Vou pegar jacaré na onda do Festival Fartura –que ocorre este fim-de-semana, no Jockey Clube de São Paulo, com parceria da Folha– para abordar um tema sensível: a responsabilidade política dos agentes da gastronomia.

O Fartura não é apenas uma feira de comidinhas gostosas e meio exóticas dos rincões do Brasil. É um evento que pretende promover a alimentação como cultura. E toda manifestação cultural tem uma dimensão política –apesar da baboseira ideológica daqueles que pregam a cultura sem ideologia.

O país vive um momento crítico. Caíram as máscaras. Caiu a ficha até para quem não queria enxergar o circo de horrores que foi montado em Brasília.

Ficou feio não se posicionar. O pessoal do setor tem cadeira cativa em cima do muro porque morre de pavor de perder a clientela. Dá para entender, mas não dá para aliviar a barra dessa gente. Nas circunstâncias presentes, a omissão é –pardon my French– coisa de cagão, de bunda-mole.

Restaurantes e bares são mais do que pontos de venda de comida. Eles funcionam, acima de tudo, como centros de acolhimento e de convivência. A cadeira não escolhe a bunda que vai se sentar nela. Recebe ateus, macumbeiros, maconheiros, pinguços, artistas, poetas, palhaços, políticos e até dentistas.

A cozinha acolhe imigrantes, ex-detentos, HIV-positivos, transgêneros, desajustados em geral. Cozinhar é uma atividade colaborativa, cooperativa, altruísta. Só não escrevo aqui a palavra “social” para evitar ser apedrejado pelos valentões da internet. Ops, escapou.

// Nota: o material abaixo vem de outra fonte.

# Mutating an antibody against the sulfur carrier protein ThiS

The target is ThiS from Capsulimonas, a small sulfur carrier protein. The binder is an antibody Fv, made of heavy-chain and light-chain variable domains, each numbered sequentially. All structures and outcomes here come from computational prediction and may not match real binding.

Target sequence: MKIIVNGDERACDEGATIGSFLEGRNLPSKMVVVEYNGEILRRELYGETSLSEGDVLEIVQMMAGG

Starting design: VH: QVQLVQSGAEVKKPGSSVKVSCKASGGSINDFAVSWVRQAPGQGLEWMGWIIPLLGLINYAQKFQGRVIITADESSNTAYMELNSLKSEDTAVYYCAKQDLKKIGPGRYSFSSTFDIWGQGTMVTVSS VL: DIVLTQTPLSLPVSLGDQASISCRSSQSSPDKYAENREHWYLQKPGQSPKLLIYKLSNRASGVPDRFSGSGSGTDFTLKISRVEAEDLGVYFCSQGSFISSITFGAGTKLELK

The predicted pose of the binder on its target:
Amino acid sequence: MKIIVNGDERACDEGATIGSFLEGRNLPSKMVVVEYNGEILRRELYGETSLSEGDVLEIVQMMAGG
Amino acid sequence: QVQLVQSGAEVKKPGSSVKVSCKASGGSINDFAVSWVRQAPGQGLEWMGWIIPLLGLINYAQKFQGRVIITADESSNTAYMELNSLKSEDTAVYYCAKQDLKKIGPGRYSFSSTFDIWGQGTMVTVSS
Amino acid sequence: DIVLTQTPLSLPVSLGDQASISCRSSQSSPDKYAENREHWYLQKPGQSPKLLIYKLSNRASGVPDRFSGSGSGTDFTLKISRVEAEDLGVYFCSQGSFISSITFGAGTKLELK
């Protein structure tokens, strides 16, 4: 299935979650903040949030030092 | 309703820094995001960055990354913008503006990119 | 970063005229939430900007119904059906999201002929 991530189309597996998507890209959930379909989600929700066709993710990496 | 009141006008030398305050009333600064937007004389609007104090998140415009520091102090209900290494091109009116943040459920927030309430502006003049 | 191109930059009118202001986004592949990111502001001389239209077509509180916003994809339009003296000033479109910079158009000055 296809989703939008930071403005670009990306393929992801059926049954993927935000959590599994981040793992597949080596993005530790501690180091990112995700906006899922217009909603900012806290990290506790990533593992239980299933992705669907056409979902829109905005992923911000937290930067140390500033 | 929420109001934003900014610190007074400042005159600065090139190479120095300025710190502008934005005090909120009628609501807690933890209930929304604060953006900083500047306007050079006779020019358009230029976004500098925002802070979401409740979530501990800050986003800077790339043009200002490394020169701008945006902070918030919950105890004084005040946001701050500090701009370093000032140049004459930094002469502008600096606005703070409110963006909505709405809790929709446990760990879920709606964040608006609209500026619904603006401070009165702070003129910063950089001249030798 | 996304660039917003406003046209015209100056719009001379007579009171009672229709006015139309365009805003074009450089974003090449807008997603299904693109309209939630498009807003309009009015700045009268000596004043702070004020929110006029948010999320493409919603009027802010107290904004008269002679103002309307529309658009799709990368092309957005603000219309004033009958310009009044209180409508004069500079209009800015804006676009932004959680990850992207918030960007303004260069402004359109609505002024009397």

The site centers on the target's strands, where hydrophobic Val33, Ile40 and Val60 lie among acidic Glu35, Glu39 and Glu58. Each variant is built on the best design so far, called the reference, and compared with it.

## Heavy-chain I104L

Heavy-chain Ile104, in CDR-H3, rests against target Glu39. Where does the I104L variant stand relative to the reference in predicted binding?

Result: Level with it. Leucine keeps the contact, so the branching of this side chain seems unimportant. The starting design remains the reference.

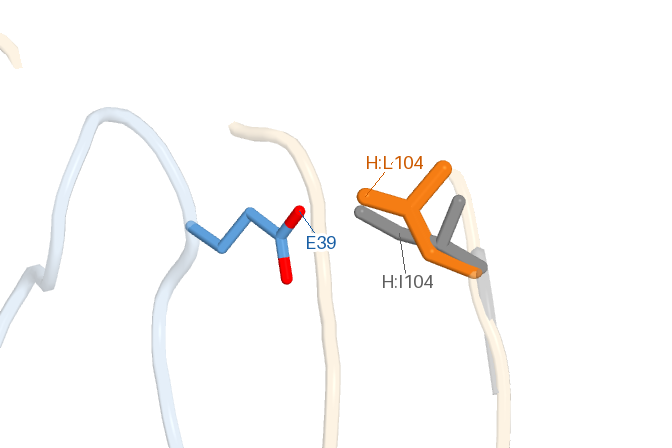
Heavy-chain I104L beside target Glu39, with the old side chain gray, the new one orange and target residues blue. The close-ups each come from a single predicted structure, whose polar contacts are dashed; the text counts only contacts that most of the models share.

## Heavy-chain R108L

A gastronomia não pode compactuar com a intolerância. Não pode fazer vista grossa e ouvidos moucos para a escalada da barbárie. Não pode fingir que a cruzada anticivilizatória não tem nada a ver com ela.

Mas será mesmo que tem a ver? Porra, se tem!

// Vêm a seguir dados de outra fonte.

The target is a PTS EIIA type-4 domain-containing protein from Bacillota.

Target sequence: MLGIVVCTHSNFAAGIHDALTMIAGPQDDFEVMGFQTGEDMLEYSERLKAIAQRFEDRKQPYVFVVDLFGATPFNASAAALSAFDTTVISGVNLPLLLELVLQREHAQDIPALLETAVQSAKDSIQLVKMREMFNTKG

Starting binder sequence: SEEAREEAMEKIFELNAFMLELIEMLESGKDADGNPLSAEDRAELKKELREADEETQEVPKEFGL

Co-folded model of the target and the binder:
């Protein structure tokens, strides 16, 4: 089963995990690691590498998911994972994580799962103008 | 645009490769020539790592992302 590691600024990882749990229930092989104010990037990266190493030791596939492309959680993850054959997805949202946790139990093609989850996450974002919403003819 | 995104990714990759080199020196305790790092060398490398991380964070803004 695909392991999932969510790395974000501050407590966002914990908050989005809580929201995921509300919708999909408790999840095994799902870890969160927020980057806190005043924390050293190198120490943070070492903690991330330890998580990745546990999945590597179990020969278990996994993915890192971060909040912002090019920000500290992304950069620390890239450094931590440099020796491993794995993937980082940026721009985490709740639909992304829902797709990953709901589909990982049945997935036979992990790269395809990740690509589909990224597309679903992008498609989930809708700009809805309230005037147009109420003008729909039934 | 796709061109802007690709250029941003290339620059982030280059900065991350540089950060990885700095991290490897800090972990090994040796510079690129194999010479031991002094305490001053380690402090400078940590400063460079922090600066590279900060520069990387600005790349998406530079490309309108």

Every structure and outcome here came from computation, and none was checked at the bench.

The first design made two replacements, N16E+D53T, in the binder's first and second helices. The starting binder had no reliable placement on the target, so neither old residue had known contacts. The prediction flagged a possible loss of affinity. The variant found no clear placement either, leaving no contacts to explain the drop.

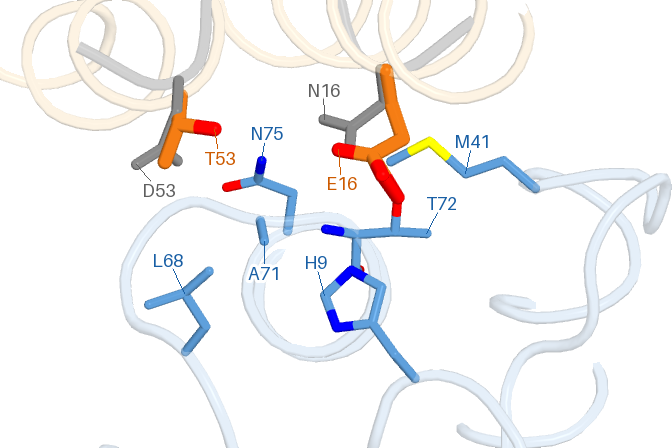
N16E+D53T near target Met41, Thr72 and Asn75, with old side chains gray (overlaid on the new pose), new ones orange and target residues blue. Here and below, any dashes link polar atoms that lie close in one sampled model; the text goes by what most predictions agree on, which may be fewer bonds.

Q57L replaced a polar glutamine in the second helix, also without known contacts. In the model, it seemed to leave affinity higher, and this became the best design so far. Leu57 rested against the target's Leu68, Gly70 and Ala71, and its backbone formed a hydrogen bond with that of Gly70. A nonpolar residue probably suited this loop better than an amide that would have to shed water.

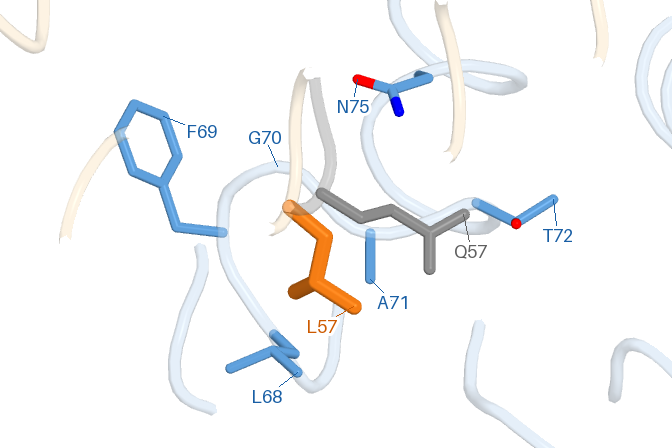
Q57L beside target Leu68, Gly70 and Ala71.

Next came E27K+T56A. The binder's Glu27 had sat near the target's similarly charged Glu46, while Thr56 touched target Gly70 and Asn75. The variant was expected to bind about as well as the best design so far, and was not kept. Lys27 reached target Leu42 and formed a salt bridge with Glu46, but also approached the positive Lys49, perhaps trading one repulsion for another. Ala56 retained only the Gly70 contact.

O rodo das trevas só não arrastou ainda a gastronomia por uma razão: a irrelevância. Grande parte da população não compreende a alimentação como cultura –distorção que iniciativas como o Fartura buscam mitigar.

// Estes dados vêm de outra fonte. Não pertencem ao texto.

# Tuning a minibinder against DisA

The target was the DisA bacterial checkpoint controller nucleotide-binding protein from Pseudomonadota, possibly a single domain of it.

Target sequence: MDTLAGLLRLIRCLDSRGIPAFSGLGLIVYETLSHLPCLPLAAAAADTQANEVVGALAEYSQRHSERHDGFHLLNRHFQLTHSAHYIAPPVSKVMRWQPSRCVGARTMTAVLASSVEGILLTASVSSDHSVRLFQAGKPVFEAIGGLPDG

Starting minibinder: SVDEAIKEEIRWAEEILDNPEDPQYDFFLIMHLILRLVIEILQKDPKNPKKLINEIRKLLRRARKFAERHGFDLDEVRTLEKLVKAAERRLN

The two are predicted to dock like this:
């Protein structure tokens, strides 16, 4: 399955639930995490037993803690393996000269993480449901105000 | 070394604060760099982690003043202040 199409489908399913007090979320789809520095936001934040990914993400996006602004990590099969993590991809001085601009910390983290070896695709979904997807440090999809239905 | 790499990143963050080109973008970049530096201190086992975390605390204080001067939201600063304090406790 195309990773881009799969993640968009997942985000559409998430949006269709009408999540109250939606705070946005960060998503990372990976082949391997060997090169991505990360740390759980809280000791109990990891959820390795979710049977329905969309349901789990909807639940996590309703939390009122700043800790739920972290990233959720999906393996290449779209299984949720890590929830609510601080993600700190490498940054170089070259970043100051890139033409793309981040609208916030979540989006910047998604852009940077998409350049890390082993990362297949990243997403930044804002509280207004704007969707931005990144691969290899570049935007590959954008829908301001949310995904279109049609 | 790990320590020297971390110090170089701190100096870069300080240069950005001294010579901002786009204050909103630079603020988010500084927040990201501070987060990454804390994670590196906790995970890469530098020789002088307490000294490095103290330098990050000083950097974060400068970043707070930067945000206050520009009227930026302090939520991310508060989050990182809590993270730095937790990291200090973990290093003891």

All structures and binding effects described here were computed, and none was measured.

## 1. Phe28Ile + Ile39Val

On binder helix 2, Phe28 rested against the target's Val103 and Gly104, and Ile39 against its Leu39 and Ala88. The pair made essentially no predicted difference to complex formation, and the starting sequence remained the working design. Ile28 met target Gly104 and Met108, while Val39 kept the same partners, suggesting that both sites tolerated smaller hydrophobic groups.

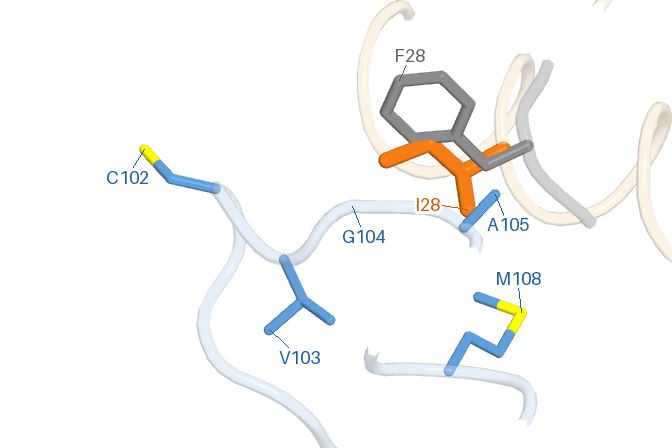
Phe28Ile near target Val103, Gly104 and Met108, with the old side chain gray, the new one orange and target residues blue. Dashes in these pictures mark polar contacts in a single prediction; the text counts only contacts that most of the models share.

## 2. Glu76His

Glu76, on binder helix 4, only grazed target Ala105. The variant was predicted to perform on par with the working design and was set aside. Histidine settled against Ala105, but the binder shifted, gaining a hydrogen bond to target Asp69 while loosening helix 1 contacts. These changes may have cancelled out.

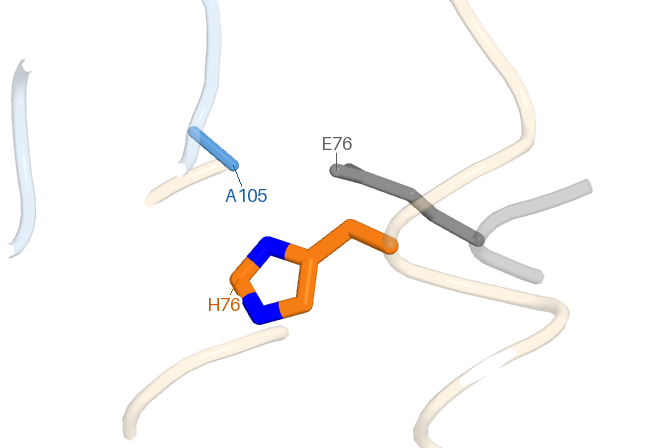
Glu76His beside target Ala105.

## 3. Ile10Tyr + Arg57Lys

Os trevosos do poder estão entre aqueles que entendem a comida apenas como necessidade fisiológica. Entre aqueles que acham absurdo um colunista de cozinha escrever sobre política.

Quando eles perceberem que estão errados, vão virar a artilharia contra nós. Ou pior: quando não houver mais ninguém para ser detonado no campo cultural, chegará a nossa vez.

Mesmo que nossa vez nunca chegue, assistir de camarote a invasão visigoda configura poltronice.

Não dá mais para a gastronomia passar pano para gente de mentalidade medieval. Não interessa se o cara é um chef famosinho da TV. Não interessa se o cara faz o melhor sushi da galáxia.